College Football
Leaky run defense remains problematic for Tennessee
College Football

Leaky run defense remains problematic for Tennessee

Updated Mar. 5, 2020 1:57 a.m. ET

KNOXVILLE, Tenn. (AP) — Tennessee's defense enters the final month of the regular season trying to solve a familiar problem.

The Volunteers still can't stop the run.

Tennessee (3-5) has yielded 200-plus yards rushing in four of its last five games and is allowing 4.8 yards per carry heading into its matchup with Charlotte (4-4) on Saturday. Mississippi is the only Southeastern Conference team yielding more yards per rush .

Improving that run defense is critical to Tennessee's hopes of earning a bowl bid. The Vols must win three of their last four games to become bowl eligible .


"We've just got to focus on our gaps and just build a wall," linebacker Daniel Bituli said.

Tennessee's vulnerability to rushing attacks became particularly apparent last week in a 27-24 loss at South Carolina as the Gamecocks rushed for 224 yards on 40 carries. South Carolina had averaged 110.7 yards rushing and 3.3 yards per carry in the three games leading up that one.

"They really just took it to us, and we really didn't have an answer for them," defensive end Kyle Phillips said.

This problem isn't anything new for Tennessee.

Tennessee ranked 125th out of 129 Football Bowl Subdivision programs in run defense last season , when it allowed the most yards rushing per game (251.3) and yards per carry (5.4) of any SEC team.

The Vols haven't finished a season ranked in the top half of the SEC in run defense since 2008, the last year of Phillip Fulmer's coaching tenure. Three coaches have come and gone since then.

Tennessee finished eighth out of 12 SEC teams in run defense during Lane Kiffin's lone season on the job. It never ranked higher than eighth in any of Derek Dooley's three seasons, even as the SEC expanded to 14 teams in 2012. Tennessee never got above ninth in run defense during Butch Jones' five-year tenure and hit bottom last season.

The Vols have been counting on first-year coach and former Alabama defensive coordinator Jeremy Pruitt to change that. Alabama led all FBS teams in scoring defense and total defense last year during its national title run .

But he's not working with nearly as much talent at Tennessee as his players to adjust to a new scheme. Tennessee has allowed 169.8 yards rushing per game to rank 11th in the SEC .

Tennessee has a senior-laden defensive line, but it lacks depth at linebacker and has plenty of youth in the secondary, particularly with an ankle injury sidelining senior safety Micah Abernathy for the last three games.

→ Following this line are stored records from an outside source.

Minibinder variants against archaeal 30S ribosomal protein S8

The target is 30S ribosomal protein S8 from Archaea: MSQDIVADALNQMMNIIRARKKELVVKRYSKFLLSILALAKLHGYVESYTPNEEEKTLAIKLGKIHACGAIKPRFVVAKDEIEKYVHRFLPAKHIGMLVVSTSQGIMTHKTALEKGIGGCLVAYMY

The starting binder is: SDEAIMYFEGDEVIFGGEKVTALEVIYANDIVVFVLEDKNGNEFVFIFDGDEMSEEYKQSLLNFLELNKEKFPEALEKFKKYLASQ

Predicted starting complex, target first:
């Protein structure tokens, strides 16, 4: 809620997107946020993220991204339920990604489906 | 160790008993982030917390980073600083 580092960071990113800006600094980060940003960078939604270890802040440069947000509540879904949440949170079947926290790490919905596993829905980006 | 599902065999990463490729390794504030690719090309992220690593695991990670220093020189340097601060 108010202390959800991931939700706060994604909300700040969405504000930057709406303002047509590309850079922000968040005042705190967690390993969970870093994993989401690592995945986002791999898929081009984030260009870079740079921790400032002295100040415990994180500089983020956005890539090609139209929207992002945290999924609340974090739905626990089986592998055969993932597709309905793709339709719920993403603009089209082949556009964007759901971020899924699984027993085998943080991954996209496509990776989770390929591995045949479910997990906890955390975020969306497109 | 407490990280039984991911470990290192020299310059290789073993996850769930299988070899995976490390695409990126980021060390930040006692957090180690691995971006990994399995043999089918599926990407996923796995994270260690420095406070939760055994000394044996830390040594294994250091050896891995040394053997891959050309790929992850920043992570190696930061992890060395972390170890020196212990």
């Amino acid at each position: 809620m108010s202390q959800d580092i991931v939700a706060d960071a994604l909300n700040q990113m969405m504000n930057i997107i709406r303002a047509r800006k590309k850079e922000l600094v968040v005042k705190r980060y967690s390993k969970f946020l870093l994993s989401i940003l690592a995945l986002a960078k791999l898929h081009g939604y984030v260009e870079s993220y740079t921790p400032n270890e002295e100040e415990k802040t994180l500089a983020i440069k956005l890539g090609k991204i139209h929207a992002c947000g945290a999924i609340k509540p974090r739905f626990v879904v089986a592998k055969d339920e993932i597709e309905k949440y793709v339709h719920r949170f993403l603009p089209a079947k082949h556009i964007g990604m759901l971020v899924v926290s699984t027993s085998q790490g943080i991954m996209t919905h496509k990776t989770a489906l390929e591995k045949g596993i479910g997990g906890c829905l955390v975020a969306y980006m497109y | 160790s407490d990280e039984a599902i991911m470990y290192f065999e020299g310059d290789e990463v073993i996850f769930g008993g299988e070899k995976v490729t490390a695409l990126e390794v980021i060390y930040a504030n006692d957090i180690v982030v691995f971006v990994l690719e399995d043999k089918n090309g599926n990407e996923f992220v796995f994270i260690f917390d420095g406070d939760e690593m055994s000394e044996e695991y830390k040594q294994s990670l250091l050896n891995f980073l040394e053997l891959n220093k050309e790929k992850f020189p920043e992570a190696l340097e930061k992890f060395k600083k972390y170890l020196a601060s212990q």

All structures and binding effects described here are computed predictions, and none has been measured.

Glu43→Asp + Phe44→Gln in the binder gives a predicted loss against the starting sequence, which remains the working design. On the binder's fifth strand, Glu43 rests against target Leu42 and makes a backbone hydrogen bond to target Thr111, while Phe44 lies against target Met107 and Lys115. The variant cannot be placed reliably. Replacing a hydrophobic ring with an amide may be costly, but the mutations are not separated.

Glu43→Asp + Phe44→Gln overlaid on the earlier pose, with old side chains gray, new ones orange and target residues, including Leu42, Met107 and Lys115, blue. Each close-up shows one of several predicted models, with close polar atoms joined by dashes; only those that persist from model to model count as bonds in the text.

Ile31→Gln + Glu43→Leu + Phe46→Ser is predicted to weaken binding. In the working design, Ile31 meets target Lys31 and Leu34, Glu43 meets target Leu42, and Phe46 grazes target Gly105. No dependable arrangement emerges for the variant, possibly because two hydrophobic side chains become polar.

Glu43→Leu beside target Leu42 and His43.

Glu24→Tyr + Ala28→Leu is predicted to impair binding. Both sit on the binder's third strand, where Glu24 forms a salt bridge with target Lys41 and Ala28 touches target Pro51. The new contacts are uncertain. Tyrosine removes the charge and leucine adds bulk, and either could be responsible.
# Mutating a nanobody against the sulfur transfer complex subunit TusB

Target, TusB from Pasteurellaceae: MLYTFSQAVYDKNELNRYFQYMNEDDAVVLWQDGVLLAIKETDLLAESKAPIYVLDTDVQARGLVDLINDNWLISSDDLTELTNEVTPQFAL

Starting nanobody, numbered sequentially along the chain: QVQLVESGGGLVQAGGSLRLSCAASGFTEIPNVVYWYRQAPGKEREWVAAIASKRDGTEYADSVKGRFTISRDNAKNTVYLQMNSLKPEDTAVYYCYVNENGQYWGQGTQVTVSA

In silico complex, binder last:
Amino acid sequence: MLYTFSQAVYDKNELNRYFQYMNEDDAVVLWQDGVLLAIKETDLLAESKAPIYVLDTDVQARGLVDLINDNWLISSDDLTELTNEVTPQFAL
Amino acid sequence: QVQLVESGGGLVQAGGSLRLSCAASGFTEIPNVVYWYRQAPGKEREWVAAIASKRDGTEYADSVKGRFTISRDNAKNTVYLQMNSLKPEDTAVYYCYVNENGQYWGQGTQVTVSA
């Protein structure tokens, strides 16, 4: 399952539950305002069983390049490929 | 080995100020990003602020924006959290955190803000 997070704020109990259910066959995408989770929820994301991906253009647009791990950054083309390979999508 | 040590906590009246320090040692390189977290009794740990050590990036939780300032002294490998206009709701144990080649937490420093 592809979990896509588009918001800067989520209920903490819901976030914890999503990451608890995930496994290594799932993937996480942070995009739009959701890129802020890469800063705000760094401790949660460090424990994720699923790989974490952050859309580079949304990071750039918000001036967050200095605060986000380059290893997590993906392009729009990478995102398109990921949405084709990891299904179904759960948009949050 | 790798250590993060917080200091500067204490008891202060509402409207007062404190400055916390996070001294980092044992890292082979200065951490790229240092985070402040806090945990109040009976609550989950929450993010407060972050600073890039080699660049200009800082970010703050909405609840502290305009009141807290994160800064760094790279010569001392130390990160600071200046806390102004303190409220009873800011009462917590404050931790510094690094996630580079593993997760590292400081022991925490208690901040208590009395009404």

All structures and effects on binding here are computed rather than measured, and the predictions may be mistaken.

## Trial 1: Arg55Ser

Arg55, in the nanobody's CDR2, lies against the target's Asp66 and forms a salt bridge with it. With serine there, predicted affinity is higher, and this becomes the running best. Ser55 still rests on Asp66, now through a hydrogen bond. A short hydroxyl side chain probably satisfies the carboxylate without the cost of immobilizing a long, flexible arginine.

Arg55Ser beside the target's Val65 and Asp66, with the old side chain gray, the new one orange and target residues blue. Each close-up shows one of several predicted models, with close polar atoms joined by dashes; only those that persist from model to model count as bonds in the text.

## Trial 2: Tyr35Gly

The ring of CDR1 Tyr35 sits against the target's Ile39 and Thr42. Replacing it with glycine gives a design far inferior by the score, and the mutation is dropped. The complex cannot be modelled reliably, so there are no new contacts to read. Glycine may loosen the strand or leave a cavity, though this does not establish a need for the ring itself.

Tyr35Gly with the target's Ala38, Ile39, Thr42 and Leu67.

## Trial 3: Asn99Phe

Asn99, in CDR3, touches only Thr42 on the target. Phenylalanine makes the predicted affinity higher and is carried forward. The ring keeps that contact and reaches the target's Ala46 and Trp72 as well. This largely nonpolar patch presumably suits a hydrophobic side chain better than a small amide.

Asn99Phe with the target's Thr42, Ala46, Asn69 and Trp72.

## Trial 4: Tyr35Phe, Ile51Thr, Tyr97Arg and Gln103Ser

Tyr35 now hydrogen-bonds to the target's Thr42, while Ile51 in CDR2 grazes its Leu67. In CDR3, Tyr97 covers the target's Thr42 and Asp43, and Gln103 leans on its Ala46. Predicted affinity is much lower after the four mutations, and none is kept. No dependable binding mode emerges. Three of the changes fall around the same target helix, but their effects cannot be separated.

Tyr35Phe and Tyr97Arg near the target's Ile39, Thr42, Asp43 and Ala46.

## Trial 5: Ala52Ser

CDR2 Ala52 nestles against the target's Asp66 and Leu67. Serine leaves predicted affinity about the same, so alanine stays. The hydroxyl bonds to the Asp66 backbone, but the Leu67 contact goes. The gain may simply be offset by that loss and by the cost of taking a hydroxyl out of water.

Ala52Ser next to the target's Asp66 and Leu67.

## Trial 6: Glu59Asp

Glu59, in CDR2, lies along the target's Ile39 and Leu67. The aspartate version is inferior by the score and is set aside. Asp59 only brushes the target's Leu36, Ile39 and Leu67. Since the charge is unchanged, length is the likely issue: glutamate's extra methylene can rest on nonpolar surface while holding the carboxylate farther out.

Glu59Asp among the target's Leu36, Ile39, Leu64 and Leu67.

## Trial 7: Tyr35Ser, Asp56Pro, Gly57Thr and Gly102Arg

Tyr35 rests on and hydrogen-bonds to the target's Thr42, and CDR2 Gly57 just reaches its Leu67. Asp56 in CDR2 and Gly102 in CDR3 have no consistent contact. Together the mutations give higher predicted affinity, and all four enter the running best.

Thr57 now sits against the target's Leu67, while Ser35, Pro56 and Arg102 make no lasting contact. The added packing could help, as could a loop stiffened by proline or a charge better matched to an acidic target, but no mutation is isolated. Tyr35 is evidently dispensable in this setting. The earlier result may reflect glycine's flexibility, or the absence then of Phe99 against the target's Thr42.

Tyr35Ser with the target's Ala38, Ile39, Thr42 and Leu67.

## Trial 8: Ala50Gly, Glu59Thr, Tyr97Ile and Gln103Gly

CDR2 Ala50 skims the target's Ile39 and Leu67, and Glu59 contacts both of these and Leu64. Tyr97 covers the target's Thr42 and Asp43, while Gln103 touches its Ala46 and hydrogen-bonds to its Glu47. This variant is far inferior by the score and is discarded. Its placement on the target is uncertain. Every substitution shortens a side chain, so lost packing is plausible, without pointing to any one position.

The Vols allowed just 126 yards on 34 carries in a 30-24 victory over Auburn that marks their lone SEC victory. In its four SEC losses, Tennessee has allowed 223.5 yards rushing per game and 5.4 yards per carry.

Tennessee remains confident it can fix its run defense.

"I think if we just focus on what we need to focus on and play our keys the right way, I feel like we can stop anybody," defensive end Alexis Johnson said.

Tennessee goes outside SEC competition this week to face Charlotte, a Conference USA program that has averaged just 3.35 yards per carry as a team . But the 49ers have a quality running back in Benny LeMay, who has run for 745 yards while gaining 5.3 yards per carry.

Charlotte coach Brad Lambert praised the physical nature of Tennessee's defense and said his 49ers will have their hands full attempting to establish the run.

"It's a huge challenge for our offensive line to block the guys on their front seven," Lambert said. "They're just a big, physical group. That will be the biggest challenge. (Tennessee's) problem's been their schedule. You look at the last five or six games, that's a pretty good gauntlet to run."